-- Required work --
Lines from the beginning of the data through the line containing "Predicted complex (target, then" are to be copied exactly, with no other line included.

Dataset content below:

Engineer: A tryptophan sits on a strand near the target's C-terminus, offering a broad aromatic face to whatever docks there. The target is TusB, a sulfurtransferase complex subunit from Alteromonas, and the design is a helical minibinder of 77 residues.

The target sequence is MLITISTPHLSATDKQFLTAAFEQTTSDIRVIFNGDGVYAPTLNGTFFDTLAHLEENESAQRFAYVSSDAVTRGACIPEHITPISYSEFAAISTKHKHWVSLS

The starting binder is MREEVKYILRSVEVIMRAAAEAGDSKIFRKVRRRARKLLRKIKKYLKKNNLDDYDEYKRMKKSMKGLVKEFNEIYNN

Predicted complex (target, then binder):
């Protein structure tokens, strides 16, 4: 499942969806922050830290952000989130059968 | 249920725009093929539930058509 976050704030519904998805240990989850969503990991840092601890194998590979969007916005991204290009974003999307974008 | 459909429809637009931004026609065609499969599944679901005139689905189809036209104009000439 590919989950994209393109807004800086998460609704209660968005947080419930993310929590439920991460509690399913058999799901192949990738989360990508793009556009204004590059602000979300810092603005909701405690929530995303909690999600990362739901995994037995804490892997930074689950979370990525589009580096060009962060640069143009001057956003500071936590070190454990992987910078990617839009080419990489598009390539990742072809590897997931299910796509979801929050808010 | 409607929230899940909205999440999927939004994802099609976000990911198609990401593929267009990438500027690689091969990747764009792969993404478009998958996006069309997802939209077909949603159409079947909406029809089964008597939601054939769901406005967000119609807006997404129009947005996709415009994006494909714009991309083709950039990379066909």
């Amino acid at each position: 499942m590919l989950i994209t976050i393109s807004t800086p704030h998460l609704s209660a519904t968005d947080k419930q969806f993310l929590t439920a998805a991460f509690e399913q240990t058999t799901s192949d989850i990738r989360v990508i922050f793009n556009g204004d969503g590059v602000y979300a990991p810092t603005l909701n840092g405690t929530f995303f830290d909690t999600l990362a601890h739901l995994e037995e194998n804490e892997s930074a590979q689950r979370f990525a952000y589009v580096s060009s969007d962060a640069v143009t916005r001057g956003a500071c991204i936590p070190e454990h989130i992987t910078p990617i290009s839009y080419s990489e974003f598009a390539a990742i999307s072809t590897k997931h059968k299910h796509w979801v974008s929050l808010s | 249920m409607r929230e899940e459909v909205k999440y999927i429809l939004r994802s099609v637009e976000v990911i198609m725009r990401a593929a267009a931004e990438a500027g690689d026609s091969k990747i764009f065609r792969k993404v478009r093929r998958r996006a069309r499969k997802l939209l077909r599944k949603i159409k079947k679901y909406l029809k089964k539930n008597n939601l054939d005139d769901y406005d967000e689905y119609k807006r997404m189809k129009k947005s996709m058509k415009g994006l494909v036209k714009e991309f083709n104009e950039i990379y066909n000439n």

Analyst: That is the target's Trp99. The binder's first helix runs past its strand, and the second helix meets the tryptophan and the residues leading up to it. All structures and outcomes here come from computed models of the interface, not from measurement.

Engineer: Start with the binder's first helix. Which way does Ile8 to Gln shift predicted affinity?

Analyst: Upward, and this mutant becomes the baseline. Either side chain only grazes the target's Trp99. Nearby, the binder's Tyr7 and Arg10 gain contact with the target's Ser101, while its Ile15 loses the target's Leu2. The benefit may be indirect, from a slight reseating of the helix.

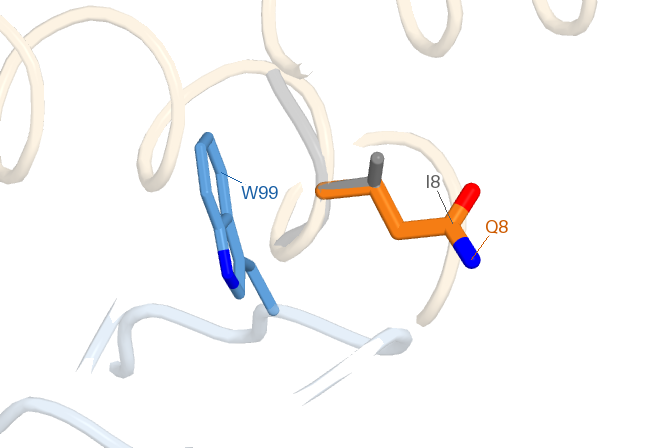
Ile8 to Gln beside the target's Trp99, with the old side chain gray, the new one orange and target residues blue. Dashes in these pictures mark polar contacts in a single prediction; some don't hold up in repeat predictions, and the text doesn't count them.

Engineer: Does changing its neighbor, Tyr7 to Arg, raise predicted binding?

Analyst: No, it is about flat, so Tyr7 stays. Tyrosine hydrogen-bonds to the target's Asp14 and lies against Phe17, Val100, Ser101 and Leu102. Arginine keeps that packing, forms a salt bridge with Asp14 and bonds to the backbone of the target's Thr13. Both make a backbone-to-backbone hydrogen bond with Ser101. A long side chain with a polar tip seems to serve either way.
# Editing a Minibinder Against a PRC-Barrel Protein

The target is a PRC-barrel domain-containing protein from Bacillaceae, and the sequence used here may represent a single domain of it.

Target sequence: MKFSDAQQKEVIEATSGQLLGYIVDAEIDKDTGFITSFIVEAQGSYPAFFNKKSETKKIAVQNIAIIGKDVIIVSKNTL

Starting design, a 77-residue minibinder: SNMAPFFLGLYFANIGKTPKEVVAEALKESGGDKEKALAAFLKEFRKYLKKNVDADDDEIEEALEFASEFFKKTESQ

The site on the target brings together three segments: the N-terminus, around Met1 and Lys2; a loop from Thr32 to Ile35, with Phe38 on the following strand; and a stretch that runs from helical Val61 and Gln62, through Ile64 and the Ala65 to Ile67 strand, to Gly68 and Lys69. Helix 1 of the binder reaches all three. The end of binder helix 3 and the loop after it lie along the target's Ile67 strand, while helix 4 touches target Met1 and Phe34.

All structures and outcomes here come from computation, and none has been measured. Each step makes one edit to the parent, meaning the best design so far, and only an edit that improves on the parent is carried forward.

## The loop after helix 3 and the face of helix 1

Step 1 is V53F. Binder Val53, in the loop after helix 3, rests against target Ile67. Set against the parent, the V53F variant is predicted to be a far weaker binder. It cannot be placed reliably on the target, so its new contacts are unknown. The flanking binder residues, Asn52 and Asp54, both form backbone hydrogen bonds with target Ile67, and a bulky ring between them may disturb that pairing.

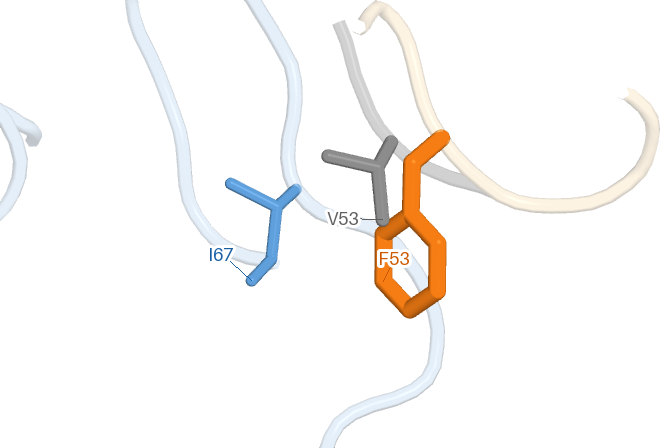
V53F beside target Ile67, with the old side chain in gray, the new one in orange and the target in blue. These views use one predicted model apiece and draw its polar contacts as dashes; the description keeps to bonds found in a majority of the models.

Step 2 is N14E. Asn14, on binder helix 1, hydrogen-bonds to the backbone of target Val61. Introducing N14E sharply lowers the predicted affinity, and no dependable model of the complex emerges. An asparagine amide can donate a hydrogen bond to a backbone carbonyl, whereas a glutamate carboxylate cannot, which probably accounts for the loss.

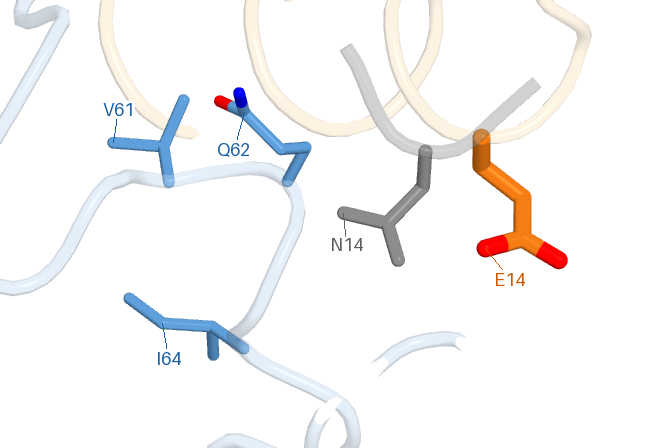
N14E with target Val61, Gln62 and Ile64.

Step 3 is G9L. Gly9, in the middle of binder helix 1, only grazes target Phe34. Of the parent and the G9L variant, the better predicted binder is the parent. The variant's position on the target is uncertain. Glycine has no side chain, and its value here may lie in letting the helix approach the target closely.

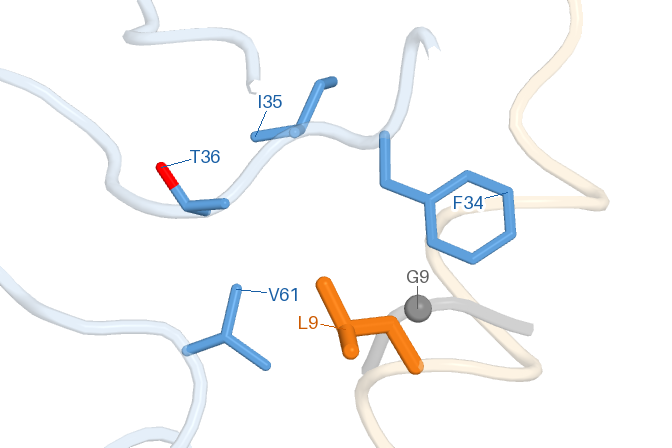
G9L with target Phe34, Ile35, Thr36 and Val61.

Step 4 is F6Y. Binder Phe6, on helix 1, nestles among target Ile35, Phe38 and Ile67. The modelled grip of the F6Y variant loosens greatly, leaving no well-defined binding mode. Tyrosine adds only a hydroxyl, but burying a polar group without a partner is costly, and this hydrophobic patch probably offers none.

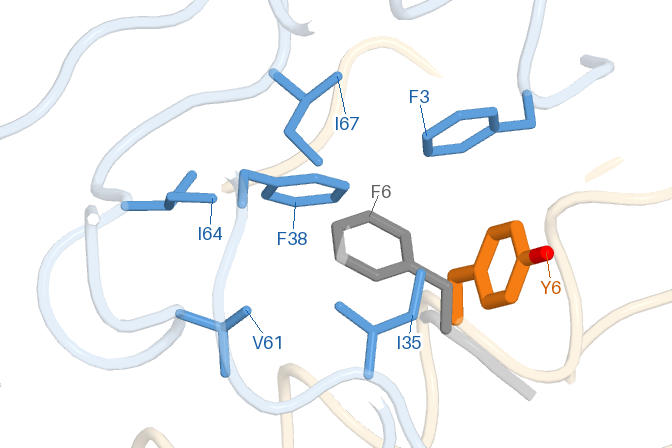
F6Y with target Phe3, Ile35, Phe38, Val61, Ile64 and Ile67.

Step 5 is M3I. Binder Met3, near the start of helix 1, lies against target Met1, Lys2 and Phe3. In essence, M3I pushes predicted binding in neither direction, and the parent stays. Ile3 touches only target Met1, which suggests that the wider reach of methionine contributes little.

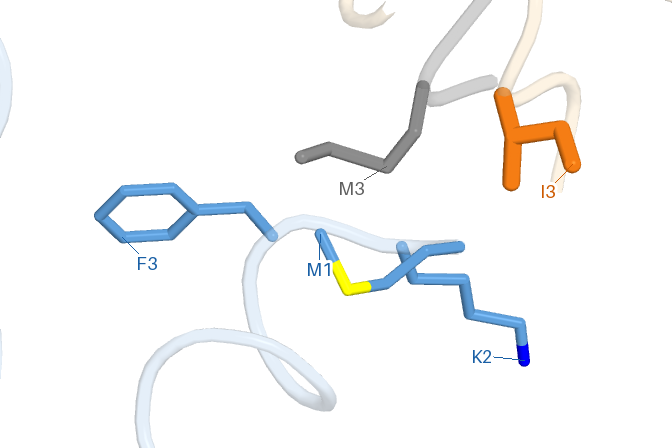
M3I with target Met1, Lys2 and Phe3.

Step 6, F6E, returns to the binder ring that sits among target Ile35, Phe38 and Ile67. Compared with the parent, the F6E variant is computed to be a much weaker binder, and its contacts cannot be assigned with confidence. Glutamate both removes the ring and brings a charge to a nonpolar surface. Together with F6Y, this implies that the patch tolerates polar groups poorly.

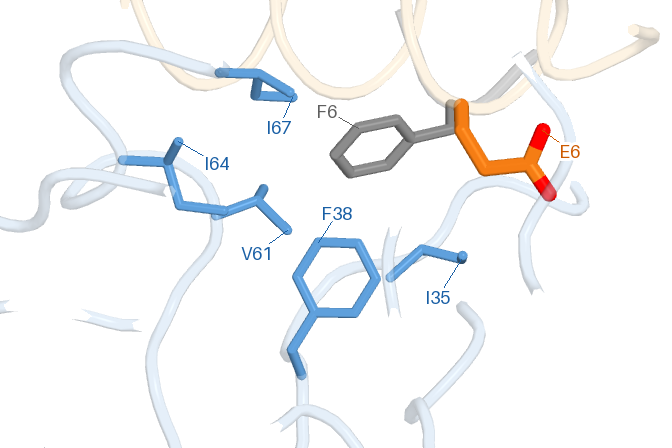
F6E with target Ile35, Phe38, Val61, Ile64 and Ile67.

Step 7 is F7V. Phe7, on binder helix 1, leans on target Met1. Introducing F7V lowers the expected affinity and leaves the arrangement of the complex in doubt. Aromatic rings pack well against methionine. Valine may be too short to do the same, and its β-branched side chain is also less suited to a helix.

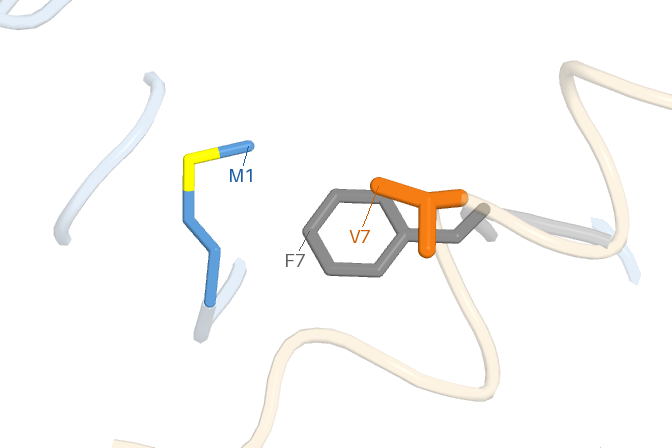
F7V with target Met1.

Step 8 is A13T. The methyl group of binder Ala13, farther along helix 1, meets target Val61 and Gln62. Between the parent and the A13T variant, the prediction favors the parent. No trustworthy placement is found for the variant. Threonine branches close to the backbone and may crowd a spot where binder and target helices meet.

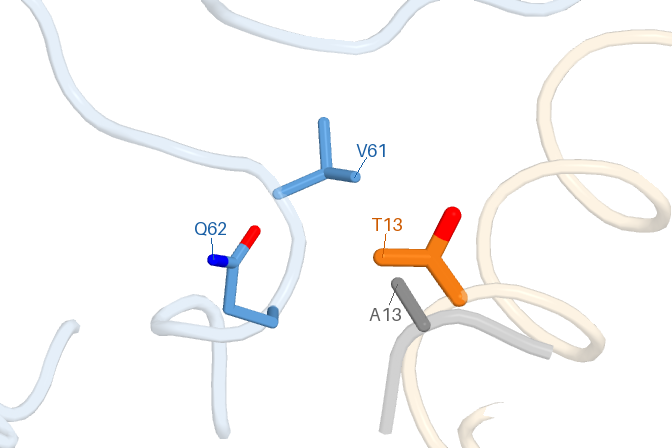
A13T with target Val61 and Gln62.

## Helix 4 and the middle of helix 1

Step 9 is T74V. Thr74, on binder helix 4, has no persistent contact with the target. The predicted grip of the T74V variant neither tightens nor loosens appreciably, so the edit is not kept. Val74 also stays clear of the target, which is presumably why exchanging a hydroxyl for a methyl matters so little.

End of Dataset content.

-- Written solution --
Engineer: A tryptophan sits on a strand near the target's C-terminus, offering a broad aromatic face to whatever docks there. The target is TusB, a sulfurtransferase complex subunit from Alteromonas, and the design is a helical minibinder of 77 residues.

The target sequence is MLITISTPHLSATDKQFLTAAFEQTTSDIRVIFNGDGVYAPTLNGTFFDTLAHLEENESAQRFAYVSSDAVTRGACIPEHITPISYSEFAAISTKHKHWVSLS

The starting binder is MREEVKYILRSVEVIMRAAAEAGDSKIFRKVRRRARKLLRKIKKYLKKNNLDDYDEYKRMKKSMKGLVKEFNEIYNN

Predicted complex (target, then binder):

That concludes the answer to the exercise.